Memory has become AI's primary constraint
When OpenAI's ChatGPT hit the scene in late 2022, tech companies quickly realized that they would have to buy more and better graphics processing units (GPUs) to keep up. These chips are ideal for running and training large language models (LLMs) because of parallel computing -- the ability to process multiple calculations simultaneously.
However, over time, GPU clusters became so powerful that they began to strain the memory capacity needed to help data centers store information and access it quickly. Sandisk helps solve this problem.
Sandisk is known for its enterprise NAND flash solutions, which allow data centers to store data electronically with no moving parts. While these products may have higher upfront costs than less advanced hard disk drives (HDDs), they offer better performance and less energy consumption, which is ideal for the vast scale needed for AI data centers.
Image source: Getty Images.
Business is booming
Analysts at McKinsey & Company estimate that spending on the global AI data center build-out could reach $7 trillion by 2030. Plenty of things could change by then. But a large percentage of that money will almost certainly go toward memory hardware solutions, putting Sandisk in an excellent position for substantial revenue and profit growth.
The company is already benefiting substantially from this megatrend. Fiscal third-quarter revenue soared 233% to $1.47 billion year over year, driven by strength in its data center segment and edge computing, which refers to memory hardware located on devices themselves instead of in data centers.
Perhaps most importantly, the company's gross margin has jumped from just 22.7% to 78.4%, a level so high that it is typically seen in software-as-a-service (SaaS) companies that don't sell physical products. This dynamic has occurred because demand for memory is far outstripping supply, allowing Sandisk to substantially increase its prices.
Operating income jumped from just $2 million to $4.2 billion -- an eye-popping gain that explains much of the stock's recent rally.

NASDAQ: SNDK
Key Data Points
Shares are still dirt cheap, but there is a catch
Despite gaining over 4,000% over the last 12 months, Sandisk's shares are still relatively affordable because profits are growing so fast. With a forward price-to-earnings (P/E) of just 23, the stock actually trades at a discount to the Nasdaq-100's estimate of 26, despite profits growing significantly faster than the typical technology company's.
This disparity can be explained by the history of the memory industry, which has a long track record of booming with new tech trends and then busting when supply catches up to demand.
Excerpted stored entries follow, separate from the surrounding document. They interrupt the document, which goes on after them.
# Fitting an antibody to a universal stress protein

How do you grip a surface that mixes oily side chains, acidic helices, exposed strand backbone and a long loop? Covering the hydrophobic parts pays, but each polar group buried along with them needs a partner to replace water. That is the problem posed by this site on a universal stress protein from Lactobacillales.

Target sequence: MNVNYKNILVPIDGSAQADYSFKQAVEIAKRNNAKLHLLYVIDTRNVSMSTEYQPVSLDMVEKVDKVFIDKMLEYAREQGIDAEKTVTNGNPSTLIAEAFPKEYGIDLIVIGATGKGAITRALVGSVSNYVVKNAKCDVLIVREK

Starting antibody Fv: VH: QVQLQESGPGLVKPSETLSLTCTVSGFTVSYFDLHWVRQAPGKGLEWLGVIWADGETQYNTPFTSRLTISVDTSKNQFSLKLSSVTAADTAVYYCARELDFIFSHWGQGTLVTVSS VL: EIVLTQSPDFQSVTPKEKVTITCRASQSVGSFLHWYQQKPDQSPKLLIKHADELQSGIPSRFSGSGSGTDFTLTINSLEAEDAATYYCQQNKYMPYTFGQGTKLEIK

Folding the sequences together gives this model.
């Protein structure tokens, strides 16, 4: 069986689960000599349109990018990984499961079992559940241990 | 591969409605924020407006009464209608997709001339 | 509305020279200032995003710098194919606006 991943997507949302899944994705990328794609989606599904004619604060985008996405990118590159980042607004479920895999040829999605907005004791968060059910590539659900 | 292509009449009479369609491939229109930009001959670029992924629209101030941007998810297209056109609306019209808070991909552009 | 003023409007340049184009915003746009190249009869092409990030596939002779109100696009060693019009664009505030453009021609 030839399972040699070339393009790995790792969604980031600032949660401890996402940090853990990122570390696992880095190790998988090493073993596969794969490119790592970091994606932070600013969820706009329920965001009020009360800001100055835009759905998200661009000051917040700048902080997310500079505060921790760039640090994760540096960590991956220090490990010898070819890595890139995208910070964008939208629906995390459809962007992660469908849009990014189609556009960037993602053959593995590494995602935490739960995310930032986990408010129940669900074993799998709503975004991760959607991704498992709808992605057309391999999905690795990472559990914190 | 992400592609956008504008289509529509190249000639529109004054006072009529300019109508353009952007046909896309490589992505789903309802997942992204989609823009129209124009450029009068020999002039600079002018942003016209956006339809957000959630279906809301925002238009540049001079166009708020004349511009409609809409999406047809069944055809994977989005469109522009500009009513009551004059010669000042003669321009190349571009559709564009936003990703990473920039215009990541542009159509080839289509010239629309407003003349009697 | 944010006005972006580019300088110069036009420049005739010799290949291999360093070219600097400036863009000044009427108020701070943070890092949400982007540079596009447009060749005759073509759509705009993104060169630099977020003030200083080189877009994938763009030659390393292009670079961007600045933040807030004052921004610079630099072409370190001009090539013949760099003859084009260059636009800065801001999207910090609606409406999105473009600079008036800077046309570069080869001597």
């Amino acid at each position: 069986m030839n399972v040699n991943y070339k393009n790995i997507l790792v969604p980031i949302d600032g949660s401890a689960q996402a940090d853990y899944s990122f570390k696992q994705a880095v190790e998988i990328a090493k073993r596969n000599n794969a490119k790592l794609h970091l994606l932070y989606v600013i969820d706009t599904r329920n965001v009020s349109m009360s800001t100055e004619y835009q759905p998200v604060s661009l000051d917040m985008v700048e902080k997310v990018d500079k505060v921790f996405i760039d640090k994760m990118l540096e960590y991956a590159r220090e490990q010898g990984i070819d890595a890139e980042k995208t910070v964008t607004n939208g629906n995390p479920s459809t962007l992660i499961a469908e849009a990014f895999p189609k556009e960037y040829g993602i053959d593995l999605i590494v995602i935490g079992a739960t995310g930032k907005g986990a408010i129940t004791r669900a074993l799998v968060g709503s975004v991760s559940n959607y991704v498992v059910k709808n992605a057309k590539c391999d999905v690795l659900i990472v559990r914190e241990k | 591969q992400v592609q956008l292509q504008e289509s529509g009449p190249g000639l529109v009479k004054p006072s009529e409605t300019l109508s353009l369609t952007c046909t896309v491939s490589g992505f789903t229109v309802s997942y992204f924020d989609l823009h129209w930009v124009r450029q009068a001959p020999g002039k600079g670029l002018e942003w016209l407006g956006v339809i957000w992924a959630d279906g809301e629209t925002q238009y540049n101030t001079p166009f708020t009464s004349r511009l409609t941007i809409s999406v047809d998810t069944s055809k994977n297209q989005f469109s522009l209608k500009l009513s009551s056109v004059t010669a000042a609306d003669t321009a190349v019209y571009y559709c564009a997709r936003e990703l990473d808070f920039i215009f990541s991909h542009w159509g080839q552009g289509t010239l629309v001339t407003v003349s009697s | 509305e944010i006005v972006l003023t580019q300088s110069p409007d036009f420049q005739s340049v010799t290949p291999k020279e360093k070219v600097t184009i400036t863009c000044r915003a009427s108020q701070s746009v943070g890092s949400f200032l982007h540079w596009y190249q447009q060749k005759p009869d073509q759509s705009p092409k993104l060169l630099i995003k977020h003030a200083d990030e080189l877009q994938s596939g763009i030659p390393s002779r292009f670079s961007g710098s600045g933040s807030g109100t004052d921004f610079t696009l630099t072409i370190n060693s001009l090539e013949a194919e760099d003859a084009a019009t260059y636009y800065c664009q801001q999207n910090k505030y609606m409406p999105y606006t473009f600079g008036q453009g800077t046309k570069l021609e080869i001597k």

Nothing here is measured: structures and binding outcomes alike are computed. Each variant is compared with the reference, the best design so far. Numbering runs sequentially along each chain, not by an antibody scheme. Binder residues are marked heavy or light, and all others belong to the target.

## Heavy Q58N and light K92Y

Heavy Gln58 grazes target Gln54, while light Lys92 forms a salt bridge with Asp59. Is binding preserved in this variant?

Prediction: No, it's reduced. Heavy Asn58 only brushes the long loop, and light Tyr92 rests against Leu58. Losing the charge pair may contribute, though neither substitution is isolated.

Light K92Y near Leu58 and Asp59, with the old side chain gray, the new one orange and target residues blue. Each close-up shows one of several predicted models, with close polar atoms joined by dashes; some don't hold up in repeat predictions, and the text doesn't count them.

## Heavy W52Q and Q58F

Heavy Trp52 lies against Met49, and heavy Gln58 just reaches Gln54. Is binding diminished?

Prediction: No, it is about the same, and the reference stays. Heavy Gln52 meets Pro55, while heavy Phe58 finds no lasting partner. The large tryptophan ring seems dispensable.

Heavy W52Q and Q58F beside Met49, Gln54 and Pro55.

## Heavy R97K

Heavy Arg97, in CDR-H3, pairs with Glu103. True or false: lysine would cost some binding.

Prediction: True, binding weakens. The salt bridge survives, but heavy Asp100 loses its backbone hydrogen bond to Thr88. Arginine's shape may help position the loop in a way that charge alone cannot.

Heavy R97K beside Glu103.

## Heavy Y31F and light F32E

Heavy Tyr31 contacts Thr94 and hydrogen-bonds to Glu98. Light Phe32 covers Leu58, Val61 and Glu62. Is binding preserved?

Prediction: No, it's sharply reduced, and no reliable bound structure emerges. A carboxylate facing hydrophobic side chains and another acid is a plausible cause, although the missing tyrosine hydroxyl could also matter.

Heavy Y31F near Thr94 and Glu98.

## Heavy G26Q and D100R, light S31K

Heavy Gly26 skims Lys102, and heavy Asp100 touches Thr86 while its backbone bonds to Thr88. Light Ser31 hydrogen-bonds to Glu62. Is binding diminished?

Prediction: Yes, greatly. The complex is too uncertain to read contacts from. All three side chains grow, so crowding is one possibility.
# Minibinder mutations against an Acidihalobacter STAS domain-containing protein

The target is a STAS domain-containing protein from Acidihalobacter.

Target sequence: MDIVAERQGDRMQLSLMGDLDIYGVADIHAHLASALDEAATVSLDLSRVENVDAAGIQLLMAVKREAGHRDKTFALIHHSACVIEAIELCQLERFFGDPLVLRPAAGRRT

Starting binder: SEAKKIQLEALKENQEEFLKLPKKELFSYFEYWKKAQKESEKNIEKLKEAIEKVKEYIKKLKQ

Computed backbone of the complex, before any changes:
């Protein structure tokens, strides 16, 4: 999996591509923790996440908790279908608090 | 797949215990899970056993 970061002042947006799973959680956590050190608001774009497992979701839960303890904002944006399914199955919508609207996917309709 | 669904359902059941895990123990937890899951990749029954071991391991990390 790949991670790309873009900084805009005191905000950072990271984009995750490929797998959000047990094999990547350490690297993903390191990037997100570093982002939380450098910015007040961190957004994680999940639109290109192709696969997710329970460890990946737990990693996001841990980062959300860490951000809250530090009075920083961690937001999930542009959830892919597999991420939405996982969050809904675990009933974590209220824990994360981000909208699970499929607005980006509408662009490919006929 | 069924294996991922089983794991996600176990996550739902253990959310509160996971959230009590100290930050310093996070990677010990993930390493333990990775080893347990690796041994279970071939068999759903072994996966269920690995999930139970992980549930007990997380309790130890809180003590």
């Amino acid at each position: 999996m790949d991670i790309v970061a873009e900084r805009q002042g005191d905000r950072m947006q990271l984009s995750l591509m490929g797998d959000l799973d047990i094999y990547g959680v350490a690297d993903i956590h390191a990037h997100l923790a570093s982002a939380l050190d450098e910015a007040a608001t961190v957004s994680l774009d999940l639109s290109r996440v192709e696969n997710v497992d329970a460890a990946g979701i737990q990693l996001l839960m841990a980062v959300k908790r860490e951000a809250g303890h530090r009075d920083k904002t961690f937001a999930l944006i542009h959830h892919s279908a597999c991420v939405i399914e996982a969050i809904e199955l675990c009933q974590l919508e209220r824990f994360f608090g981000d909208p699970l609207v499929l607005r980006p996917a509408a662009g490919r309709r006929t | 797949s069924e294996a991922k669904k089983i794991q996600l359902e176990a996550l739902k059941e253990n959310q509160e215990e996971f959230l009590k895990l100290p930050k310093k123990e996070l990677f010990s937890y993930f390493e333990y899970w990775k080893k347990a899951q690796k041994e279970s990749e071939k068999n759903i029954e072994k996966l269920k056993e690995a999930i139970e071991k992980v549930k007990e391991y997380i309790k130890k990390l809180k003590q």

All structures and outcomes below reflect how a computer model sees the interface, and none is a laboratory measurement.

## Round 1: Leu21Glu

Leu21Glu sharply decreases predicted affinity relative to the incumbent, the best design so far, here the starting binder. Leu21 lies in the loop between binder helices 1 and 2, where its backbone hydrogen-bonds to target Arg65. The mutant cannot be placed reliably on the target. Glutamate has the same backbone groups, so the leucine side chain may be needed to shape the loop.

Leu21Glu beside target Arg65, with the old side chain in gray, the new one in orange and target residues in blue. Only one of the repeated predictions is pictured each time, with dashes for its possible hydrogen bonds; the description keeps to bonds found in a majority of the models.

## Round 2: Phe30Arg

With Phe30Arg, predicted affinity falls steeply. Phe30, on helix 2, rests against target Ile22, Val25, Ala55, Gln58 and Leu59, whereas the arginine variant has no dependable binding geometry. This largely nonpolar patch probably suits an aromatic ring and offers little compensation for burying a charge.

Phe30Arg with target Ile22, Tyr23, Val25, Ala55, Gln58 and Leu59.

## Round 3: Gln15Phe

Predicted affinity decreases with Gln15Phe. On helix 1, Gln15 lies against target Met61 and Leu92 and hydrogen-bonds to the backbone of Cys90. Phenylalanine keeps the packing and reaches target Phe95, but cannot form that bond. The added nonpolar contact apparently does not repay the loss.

Sandisk's stock price suggests that, despite the AI optimism, investors are still worried that the company's elevated growth and margins won't last for the long haul.
There is also the growing possibility that generative AI itself is a bubble, and that the technology won't live up to the wild expectations driving the current levels of data center spending. If this scenario plays out, Sandisk's hyperscaler customers could eventually start cutting back on their memory spending at the same time memory supply increases, leading to a severe glut in the market and falling prices.
While Sandisk's fantastic earnings make it look like a strong buy, risk-averse investors may want to sit on the sidelines for now.